Nick Rhoades’ new attorneys allege attorney James Metcalf gave bad advice that caused Rhoades to plead guilty to criminal transmission of HIV in connection with a 2008 sexual encounter and landed Rhoades in prison.
Rhoades subsequently challenged his plea, resulting in an Iowa Supreme Court ruling that set aside his plea and led to prosecutors eventually throwing out the charge.
Testimony on Rhoades’ civil suit against Metcalf began Tuesday in Black Hawk County District Court in Waterloo with Rhoades’ new attorney, Marc Harding of Des Moines, alleging that Metcalf’s work on the criminal case was lacking.
“We are suing him because lawyer Metcalf didn’t do the job he was supposed to do,” Harding told jurors during opening statements.
He said there was no factual basis to Rhoades’ guilty plea in 2009.
Rhoades’ family paid Metcalf about $10,000 for the defense, and Metcalf didn’t investigate the case, didn’t get all of Rhoades’ medical records and took only one deposition — a 15-minute interview with the man who had sexual contact with Rhoades without knowing Rhoades was HIV positive — Harding said.
Metcalf’s attorney for the civil trial, Michael Lanigan, said Metcalf, a former prosecutor before entering private practice, has tried hundreds of cases.
“This is the guy in town who knows what he’s doing,” Lanigan said. He said Metcalf did what any experienced attorney would have done in the case.
Rhoades was accused of having unprotected oral sex and protected anal sex with a Cedar Falls man he met through a website where he had declared he was HIV negative. The other man, who didn’t contract HIV, learned Rhoades’ true status days later and went to police. At the time, Iowa law didn’t require actual transmission of HIV for the charge, which had carried a 25-year sentence.
After Rhoades pleaded, he appealed, arguing there was no basis for his plea because at the time of the incident his viral load was undetectable and there was no chance he could have passed the virus. In 2014, the Iowa Supreme Court ruled that with advancements in medicine surrounding HIV, the court could no longer make certain assumptions about the transmission of the disease.

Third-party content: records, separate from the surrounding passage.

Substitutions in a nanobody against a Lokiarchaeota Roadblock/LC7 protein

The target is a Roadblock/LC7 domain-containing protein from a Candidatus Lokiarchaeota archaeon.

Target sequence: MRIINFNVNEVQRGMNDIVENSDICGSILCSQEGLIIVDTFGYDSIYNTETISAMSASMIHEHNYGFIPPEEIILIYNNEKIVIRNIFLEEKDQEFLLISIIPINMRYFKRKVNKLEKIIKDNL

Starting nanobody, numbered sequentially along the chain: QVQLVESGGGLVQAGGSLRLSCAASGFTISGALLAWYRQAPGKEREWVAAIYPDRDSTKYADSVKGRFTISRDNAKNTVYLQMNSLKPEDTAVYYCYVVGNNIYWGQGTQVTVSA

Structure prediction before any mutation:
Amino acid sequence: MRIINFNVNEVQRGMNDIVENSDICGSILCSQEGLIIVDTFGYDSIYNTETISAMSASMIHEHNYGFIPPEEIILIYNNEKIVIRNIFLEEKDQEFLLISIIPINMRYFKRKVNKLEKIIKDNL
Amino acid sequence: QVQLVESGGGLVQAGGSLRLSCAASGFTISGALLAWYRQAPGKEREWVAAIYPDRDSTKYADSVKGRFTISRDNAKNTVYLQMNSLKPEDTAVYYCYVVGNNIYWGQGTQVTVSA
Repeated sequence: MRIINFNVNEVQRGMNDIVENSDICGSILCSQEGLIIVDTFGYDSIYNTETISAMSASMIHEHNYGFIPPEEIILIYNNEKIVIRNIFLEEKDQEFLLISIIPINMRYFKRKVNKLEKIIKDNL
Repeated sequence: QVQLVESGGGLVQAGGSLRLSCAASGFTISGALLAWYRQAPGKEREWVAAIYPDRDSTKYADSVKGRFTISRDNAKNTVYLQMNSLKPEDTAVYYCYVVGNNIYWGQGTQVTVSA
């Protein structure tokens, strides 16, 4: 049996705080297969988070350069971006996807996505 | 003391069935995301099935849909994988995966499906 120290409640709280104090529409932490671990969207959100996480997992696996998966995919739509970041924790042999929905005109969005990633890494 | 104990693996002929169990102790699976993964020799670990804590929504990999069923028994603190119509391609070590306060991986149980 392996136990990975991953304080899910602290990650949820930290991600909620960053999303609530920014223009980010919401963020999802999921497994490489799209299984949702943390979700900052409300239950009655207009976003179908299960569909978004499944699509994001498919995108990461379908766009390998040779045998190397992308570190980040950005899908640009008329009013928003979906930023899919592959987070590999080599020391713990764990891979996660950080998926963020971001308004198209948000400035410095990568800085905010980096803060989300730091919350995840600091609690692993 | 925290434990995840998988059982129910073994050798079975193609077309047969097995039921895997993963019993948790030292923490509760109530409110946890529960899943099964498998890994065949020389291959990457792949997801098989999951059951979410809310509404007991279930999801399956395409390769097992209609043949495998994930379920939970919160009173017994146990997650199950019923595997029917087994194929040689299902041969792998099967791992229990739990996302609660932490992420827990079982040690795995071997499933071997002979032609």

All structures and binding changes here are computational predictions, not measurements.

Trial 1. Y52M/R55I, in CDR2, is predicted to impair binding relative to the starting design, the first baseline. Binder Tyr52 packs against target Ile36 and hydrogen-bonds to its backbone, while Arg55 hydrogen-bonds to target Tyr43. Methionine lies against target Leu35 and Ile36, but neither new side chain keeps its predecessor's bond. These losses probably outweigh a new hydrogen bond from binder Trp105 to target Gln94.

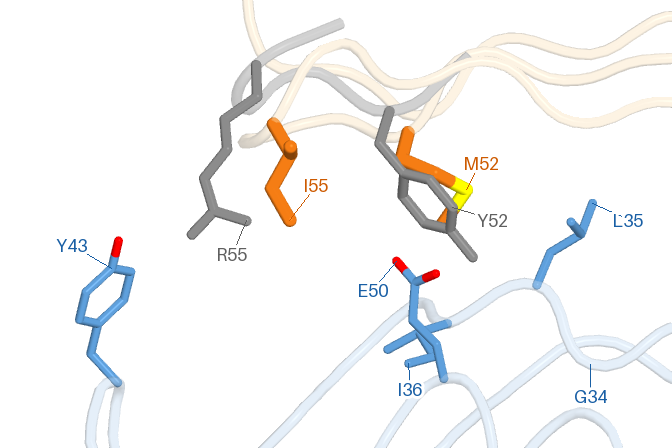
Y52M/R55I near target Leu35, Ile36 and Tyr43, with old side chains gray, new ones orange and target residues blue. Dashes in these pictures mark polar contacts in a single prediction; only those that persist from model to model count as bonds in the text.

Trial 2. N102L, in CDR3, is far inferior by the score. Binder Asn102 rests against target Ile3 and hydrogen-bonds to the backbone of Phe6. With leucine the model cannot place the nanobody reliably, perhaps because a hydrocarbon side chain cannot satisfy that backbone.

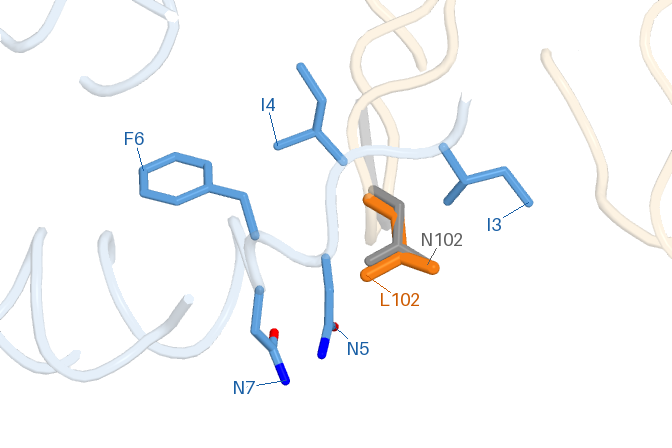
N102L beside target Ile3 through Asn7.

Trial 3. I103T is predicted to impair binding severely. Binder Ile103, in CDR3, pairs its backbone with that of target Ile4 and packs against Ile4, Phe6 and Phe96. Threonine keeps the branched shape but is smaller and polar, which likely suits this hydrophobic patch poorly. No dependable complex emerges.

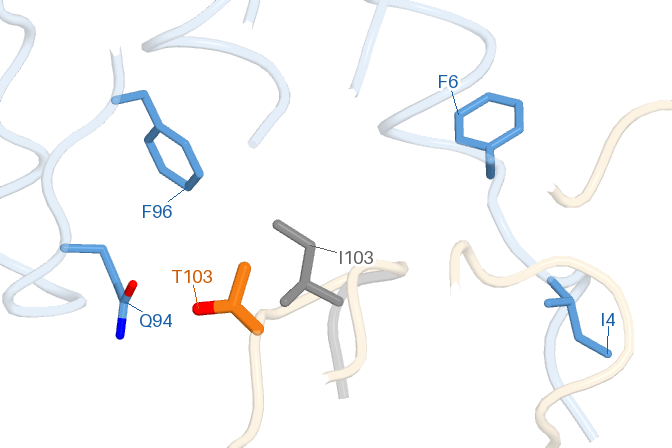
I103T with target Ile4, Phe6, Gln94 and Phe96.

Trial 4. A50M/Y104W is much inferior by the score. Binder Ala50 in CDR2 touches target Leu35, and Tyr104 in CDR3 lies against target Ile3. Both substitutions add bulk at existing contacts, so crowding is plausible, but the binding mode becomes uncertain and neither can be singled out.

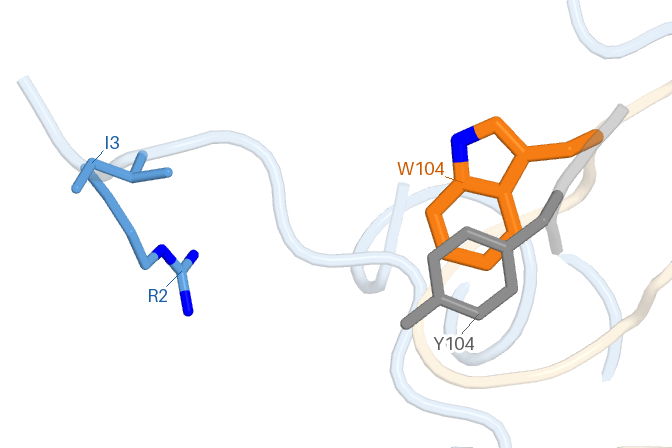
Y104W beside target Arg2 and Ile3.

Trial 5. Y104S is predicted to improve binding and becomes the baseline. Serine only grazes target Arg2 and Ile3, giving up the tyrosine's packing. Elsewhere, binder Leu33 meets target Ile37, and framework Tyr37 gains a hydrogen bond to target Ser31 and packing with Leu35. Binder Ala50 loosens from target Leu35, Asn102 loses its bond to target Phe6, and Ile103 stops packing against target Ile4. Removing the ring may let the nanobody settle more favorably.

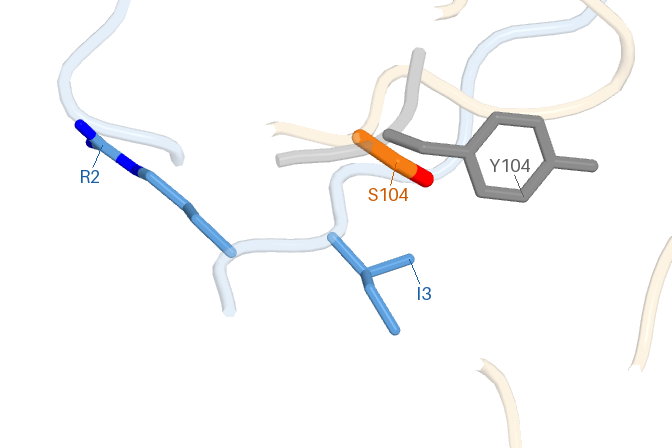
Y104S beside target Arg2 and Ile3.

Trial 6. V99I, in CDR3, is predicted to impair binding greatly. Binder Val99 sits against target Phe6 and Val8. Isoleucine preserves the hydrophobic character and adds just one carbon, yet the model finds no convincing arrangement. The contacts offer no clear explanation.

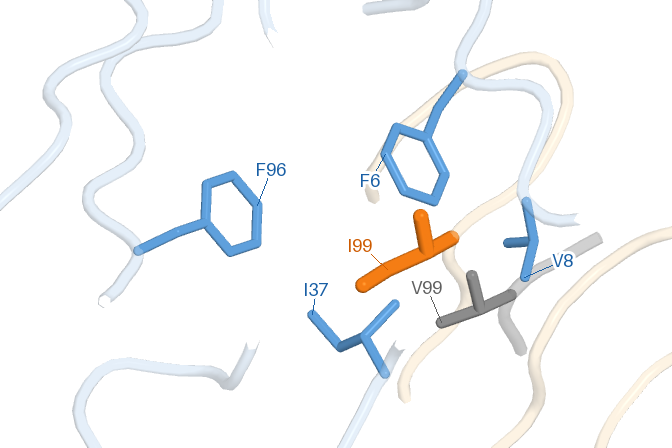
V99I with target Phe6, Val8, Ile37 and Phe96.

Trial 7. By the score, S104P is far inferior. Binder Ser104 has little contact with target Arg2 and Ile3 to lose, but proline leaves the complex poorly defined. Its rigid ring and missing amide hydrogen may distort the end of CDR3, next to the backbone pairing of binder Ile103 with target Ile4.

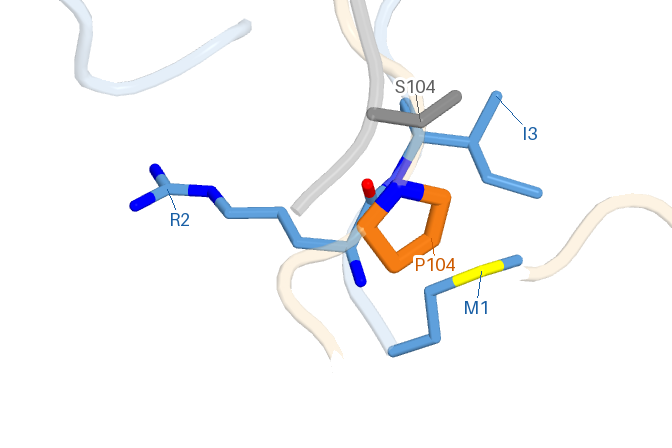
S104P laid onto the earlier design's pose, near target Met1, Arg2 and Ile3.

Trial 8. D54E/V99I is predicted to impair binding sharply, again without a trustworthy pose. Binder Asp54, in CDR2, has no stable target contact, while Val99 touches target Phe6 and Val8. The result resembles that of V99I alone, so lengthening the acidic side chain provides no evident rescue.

The ruling gave prosecutors a deadline to come up with additional evidence to back the charge, and the Black Hawk County Attorney’s Office dropped the case.
“I didn’t have a crystal ball in 2008,” Metcalf said on the stand Wednesday.
He said he talked with Rhoades’ doctor and considered a diminished responsibility defense — arguing that his client was unable to form the intent to commit the offense — but ultimately decided that wasn’t going to work.
“If he took this case to trial, he wasn’t going to win,” Metcalf said.
Without a plea offer from prosecutors, Metcalf said his strategy was to plead and angle for a sentencing reconsideration, bringing Rhoades back before a judge to seek leniency after he had served a short time in prison. Which is what happened after the plea and sentencing.
Testimony in the trial continues today.